Start of SOURCE RECORDS

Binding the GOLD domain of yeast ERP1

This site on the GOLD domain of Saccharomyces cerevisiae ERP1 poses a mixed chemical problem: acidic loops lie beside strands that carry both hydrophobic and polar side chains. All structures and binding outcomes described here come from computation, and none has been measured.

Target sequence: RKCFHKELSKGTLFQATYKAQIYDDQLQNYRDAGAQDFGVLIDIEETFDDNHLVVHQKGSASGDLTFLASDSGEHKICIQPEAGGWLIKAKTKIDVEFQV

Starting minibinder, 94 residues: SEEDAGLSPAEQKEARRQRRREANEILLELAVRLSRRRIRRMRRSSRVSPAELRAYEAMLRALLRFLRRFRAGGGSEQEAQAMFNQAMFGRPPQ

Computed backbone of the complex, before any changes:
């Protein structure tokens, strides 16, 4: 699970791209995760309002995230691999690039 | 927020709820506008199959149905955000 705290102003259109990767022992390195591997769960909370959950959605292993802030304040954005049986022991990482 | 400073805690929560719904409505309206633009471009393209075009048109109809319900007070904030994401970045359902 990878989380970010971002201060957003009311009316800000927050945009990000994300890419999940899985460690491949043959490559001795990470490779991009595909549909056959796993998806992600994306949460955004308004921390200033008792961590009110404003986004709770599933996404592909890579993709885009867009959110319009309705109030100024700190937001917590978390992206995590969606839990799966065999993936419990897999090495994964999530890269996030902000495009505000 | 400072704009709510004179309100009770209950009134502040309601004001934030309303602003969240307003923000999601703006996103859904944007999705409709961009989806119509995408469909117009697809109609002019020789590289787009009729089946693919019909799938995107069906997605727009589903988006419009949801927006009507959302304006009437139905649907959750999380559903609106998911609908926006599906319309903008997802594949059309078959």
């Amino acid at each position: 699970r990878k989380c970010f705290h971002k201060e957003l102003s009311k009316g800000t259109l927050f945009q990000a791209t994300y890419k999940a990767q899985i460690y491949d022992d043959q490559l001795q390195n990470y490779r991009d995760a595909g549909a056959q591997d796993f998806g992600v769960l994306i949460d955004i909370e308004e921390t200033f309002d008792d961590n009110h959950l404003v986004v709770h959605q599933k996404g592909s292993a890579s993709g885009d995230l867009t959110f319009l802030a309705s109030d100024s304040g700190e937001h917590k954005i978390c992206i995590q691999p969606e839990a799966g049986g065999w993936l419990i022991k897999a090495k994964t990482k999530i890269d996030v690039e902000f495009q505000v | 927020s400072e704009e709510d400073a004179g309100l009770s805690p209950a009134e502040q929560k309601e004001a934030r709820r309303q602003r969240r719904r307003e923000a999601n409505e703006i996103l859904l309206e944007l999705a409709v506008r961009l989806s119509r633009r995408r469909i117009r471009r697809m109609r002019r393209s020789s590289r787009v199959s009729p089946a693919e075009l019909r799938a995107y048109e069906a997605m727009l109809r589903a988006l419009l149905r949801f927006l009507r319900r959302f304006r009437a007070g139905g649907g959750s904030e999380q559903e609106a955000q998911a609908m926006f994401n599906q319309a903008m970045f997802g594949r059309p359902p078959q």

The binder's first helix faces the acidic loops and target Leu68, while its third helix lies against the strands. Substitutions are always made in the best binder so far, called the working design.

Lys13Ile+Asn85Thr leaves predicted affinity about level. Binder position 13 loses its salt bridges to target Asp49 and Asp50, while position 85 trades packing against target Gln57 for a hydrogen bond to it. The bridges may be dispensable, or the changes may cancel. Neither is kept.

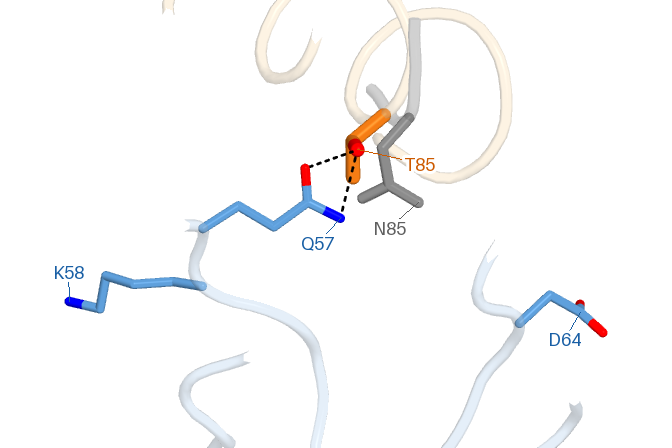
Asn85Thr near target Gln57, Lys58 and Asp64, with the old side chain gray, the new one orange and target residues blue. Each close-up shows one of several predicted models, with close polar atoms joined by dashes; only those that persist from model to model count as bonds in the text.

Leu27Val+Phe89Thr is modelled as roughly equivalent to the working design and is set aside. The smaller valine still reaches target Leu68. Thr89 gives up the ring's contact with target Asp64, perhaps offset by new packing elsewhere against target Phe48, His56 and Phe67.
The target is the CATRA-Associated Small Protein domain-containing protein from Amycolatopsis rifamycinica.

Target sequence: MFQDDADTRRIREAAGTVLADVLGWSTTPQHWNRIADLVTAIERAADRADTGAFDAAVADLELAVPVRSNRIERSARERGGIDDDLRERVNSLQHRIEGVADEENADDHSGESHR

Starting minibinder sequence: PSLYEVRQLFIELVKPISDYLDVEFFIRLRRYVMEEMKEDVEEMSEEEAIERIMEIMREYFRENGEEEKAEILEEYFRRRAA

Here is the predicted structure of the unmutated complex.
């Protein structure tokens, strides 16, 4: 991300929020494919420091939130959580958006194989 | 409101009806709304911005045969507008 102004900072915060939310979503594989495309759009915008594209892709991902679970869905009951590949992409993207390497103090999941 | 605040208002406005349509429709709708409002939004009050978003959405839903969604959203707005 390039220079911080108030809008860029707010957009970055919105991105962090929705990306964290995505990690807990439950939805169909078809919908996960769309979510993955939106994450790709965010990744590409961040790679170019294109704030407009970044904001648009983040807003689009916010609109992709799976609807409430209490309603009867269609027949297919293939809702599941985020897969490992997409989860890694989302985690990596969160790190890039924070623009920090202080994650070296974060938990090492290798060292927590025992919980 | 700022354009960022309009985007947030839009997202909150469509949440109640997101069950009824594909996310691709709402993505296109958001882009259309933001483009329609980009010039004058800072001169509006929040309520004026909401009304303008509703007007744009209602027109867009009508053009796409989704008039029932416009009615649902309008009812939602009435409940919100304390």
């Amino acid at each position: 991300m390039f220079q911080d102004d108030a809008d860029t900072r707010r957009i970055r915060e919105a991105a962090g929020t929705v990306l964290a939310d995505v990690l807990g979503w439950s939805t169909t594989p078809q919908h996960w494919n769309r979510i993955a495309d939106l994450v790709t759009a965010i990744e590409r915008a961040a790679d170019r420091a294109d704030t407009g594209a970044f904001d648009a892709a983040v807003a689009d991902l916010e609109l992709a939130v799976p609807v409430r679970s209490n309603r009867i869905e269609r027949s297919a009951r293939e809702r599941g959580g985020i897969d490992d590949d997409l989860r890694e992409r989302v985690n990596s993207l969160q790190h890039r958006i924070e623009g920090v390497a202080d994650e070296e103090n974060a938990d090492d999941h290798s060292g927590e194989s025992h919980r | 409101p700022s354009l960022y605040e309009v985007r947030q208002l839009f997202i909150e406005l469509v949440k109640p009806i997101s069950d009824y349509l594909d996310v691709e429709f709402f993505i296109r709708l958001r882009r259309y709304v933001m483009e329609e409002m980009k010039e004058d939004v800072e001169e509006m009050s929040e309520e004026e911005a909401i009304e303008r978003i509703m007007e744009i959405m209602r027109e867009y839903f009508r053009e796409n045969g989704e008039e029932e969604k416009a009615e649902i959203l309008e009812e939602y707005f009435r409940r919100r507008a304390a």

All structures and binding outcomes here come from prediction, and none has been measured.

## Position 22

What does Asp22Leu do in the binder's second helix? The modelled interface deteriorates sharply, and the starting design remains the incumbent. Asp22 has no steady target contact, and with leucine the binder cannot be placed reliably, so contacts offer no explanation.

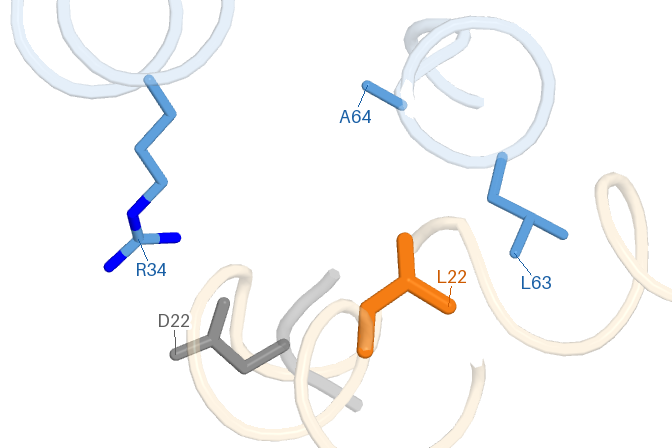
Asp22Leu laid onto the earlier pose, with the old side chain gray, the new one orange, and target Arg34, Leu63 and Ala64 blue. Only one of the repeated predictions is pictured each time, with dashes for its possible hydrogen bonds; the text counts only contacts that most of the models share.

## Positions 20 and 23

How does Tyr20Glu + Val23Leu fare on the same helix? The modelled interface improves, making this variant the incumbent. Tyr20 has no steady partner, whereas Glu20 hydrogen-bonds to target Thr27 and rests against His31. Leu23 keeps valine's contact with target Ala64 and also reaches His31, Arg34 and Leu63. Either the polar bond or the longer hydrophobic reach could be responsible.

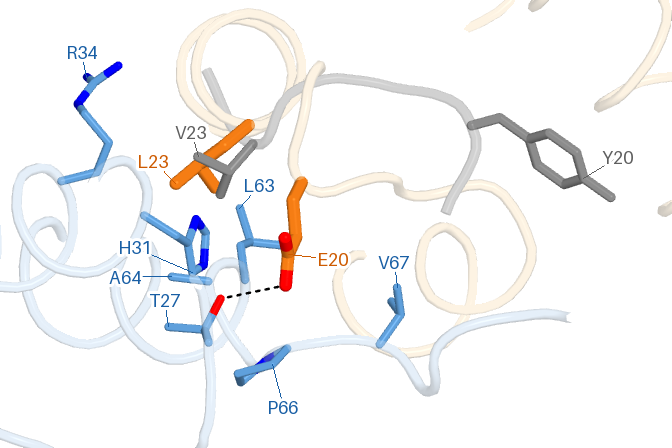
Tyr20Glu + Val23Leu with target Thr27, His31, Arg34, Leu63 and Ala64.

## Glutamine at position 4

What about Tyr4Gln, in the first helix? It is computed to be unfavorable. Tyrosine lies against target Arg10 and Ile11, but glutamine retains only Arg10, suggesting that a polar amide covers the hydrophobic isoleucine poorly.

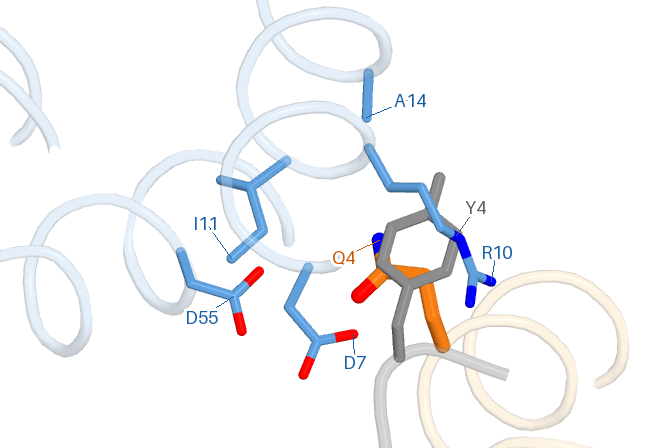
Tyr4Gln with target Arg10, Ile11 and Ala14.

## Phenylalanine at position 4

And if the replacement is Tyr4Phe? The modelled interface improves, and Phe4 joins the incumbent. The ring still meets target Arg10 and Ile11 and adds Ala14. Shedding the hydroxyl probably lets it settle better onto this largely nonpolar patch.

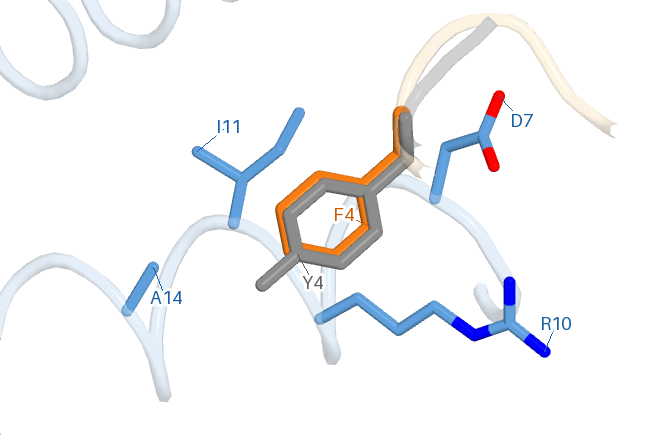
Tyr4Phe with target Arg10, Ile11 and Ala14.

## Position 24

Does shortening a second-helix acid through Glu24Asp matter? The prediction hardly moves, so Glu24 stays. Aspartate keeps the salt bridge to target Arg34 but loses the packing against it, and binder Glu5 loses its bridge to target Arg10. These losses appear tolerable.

End of SOURCE RECORDS

### WORK ORDER
From the first line above through the line that contains "Computed backbone of", quote each line exactly. Output nothing more.

### FINAL ANSWER
Binding the GOLD domain of yeast ERP1

This site on the GOLD domain of Saccharomyces cerevisiae ERP1 poses a mixed chemical problem: acidic loops lie beside strands that carry both hydrophobic and polar side chains. All structures and binding outcomes described here come from computation, and none has been measured.

Target sequence: RKCFHKELSKGTLFQATYKAQIYDDQLQNYRDAGAQDFGVLIDIEETFDDNHLVVHQKGSASGDLTFLASDSGEHKICIQPEAGGWLIKAKTKIDVEFQV

Starting minibinder, 94 residues: SEEDAGLSPAEQKEARRQRRREANEILLELAVRLSRRRIRRMRRSSRVSPAELRAYEAMLRALLRFLRRFRAGGGSEQEAQAMFNQAMFGRPPQ

Computed backbone of the complex, before any changes:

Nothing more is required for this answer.